» Aim of the task: An image-free, exact copy of the records below is required.

Collected data:
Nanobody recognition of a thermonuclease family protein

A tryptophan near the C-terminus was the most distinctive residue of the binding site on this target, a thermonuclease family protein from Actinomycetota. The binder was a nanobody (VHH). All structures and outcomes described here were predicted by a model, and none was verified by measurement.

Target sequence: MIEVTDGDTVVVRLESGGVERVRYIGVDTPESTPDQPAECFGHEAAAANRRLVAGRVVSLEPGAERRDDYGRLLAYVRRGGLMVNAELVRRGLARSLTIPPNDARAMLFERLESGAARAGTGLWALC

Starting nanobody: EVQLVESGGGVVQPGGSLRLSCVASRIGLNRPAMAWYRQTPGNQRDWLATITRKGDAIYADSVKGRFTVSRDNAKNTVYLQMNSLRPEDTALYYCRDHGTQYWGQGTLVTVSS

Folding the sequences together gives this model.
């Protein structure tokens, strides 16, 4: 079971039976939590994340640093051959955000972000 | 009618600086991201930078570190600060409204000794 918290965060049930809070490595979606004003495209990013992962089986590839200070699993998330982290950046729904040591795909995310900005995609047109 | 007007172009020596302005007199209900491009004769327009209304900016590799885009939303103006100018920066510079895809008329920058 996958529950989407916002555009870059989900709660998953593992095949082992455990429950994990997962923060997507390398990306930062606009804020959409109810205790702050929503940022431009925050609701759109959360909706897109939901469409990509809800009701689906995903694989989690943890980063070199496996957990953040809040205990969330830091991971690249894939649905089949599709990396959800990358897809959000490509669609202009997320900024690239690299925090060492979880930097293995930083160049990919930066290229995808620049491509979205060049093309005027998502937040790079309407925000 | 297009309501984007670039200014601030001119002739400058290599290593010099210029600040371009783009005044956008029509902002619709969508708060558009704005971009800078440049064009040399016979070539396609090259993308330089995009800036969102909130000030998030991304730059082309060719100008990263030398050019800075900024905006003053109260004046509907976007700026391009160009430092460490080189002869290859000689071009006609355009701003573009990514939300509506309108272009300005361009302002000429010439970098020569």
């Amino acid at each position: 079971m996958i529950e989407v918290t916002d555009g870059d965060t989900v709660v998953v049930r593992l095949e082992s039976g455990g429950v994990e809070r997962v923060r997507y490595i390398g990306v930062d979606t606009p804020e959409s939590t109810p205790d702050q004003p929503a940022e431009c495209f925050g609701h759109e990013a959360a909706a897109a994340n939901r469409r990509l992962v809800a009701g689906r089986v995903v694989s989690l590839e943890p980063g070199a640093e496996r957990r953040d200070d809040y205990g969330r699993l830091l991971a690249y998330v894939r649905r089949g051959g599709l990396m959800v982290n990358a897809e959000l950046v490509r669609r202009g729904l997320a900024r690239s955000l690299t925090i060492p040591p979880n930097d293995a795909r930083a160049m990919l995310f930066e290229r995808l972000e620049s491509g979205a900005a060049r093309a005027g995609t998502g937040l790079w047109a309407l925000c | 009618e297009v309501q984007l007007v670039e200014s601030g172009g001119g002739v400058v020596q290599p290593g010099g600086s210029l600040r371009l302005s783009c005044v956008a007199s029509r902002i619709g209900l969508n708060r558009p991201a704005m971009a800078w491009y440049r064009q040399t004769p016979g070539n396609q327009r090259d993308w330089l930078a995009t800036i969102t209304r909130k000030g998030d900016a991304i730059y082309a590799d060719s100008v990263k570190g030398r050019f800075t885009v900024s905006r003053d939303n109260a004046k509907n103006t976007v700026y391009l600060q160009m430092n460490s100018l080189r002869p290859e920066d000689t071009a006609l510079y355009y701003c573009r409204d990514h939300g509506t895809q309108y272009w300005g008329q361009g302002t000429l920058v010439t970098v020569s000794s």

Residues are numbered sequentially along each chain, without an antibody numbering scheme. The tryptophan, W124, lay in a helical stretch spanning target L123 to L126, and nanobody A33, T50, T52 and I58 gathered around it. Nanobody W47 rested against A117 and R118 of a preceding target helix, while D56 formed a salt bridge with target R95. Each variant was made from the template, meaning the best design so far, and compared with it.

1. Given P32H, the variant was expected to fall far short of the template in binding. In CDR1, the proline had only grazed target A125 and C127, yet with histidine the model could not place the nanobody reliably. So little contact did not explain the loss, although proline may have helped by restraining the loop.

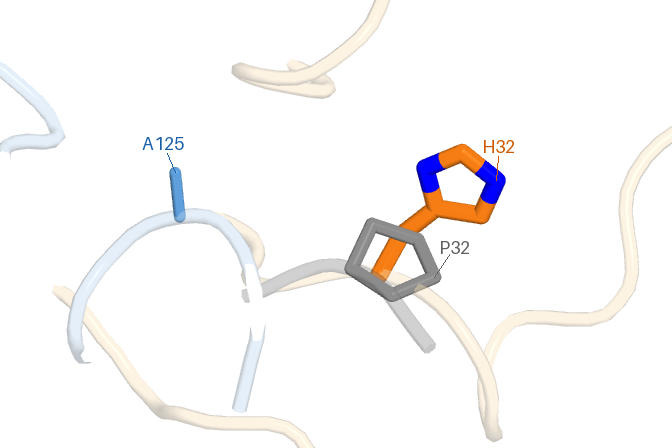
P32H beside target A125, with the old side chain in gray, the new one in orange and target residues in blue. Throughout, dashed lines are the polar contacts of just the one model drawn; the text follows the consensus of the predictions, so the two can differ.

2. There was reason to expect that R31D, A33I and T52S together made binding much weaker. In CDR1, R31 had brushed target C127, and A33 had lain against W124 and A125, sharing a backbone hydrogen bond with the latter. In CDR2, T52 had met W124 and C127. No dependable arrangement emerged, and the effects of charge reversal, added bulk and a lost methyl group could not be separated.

» Your response:
Nanobody recognition of a thermonuclease family protein

A tryptophan near the C-terminus was the most distinctive residue of the binding site on this target, a thermonuclease family protein from Actinomycetota. The binder was a nanobody (VHH). All structures and outcomes described here were predicted by a model, and none was verified by measurement.

Target sequence: MIEVTDGDTVVVRLESGGVERVRYIGVDTPESTPDQPAECFGHEAAAANRRLVAGRVVSLEPGAERRDDYGRLLAYVRRGGLMVNAELVRRGLARSLTIPPNDARAMLFERLESGAARAGTGLWALC

Starting nanobody: EVQLVESGGGVVQPGGSLRLSCVASRIGLNRPAMAWYRQTPGNQRDWLATITRKGDAIYADSVKGRFTVSRDNAKNTVYLQMNSLRPEDTALYYCRDHGTQYWGQGTLVTVSS

Folding the sequences together gives this model.
């Protein structure tokens, strides 16, 4: 079971039976939590994340640093051959955000972000 | 009618600086991201930078570190600060409204000794 918290965060049930809070490595979606004003495209990013992962089986590839200070699993998330982290950046729904040591795909995310900005995609047109 | 007007172009020596302005007199209900491009004769327009209304900016590799885009939303103006100018920066510079895809008329920058 996958529950989407916002555009870059989900709660998953593992095949082992455990429950994990997962923060997507390398990306930062606009804020959409109810205790702050929503940022431009925050609701759109959360909706897109939901469409990509809800009701689906995903694989989690943890980063070199496996957990953040809040205990969330830091991971690249894939649905089949599709990396959800990358897809959000490509669609202009997320900024690239690299925090060492979880930097293995930083160049990919930066290229995808620049491509979205060049093309005027998502937040790079309407925000 | 297009309501984007670039200014601030001119002739400058290599290593010099210029600040371009783009005044956008029509902002619709969508708060558009704005971009800078440049064009040399016979070539396609090259993308330089995009800036969102909130000030998030991304730059082309060719100008990263030398050019800075900024905006003053109260004046509907976007700026391009160009430092460490080189002869290859000689071009006609355009701003573009990514939300509506309108272009300005361009302002000429010439970098020569």
């Amino acid at each position: 079971m996958i529950e989407v918290t916002d555009g870059d965060t989900v709660v998953v049930r593992l095949e082992s039976g455990g429950v994990e809070r997962v923060r997507y490595i390398g990306v930062d979606t606009p804020e959409s939590t109810p205790d702050q004003p929503a940022e431009c495209f925050g609701h759109e990013a959360a909706a897109a994340n939901r469409r990509l992962v809800a009701g689906r089986v995903v694989s989690l590839e943890p980063g070199a640093e496996r957990r953040d200070d809040y205990g969330r699993l830091l991971a690249y998330v894939r649905r089949g051959g599709l990396m959800v982290n990358a897809e959000l950046v490509r669609r202009g729904l997320a900024r690239s955000l690299t925090i060492p040591p979880n930097d293995a795909r930083a160049m990919l995310f930066e290229r995808l972000e620049s491509g979205a900005a060049r093309a005027g995609t998502g937040l790079w047109a309407l925000c | 009618e297009v309501q984007l007007v670039e200014s601030g172009g001119g002739v400058v020596q290599p290593g010099g600086s210029l600040r371009l302005s783009c005044v956008a007199s029509r902002i619709g209900l969508n708060r558009p991201a704005m971009a800078w491009y440049r064009q040399t004769p016979g070539n396609q327009r090259d993308w330089l930078a995009t800036i969102t209304r909130k000030g998030d900016a991304i730059y082309a590799d060719s100008v990263k570190g030398r050019f800075t885009v900024s905006r003053d939303n109260a004046k509907n103006t976007v700026y391009l600060q160009m430092n460490s100018l080189r002869p290859e920066d000689t071009a006609l510079y355009y701003c573009r409204d990514h939300g509506t895809q309108y272009w300005g008329q361009g302002t000429l920058v010439t970098v020569s000794s």

Residues are numbered sequentially along each chain, without an antibody numbering scheme. The tryptophan, W124, lay in a helical stretch spanning target L123 to L126, and nanobody A33, T50, T52 and I58 gathered around it. Nanobody W47 rested against A117 and R118 of a preceding target helix, while D56 formed a salt bridge with target R95. Each variant was made from the template, meaning the best design so far, and compared with it.

1. Given P32H, the variant was expected to fall far short of the template in binding. In CDR1, the proline had only grazed target A125 and C127, yet with histidine the model could not place the nanobody reliably. So little contact did not explain the loss, although proline may have helped by restraining the loop.

P32H beside target A125, with the old side chain in gray, the new one in orange and target residues in blue. Throughout, dashed lines are the polar contacts of just the one model drawn; the text follows the consensus of the predictions, so the two can differ.

2. There was reason to expect that R31D, A33I and T52S together made binding much weaker. In CDR1, R31 had brushed target C127, and A33 had lain against W124 and A125, sharing a backbone hydrogen bond with the latter. In CDR2, T52 had met W124 and C127. No dependable arrangement emerged, and the effects of charge reversal, added bulk and a lost methyl group could not be separated.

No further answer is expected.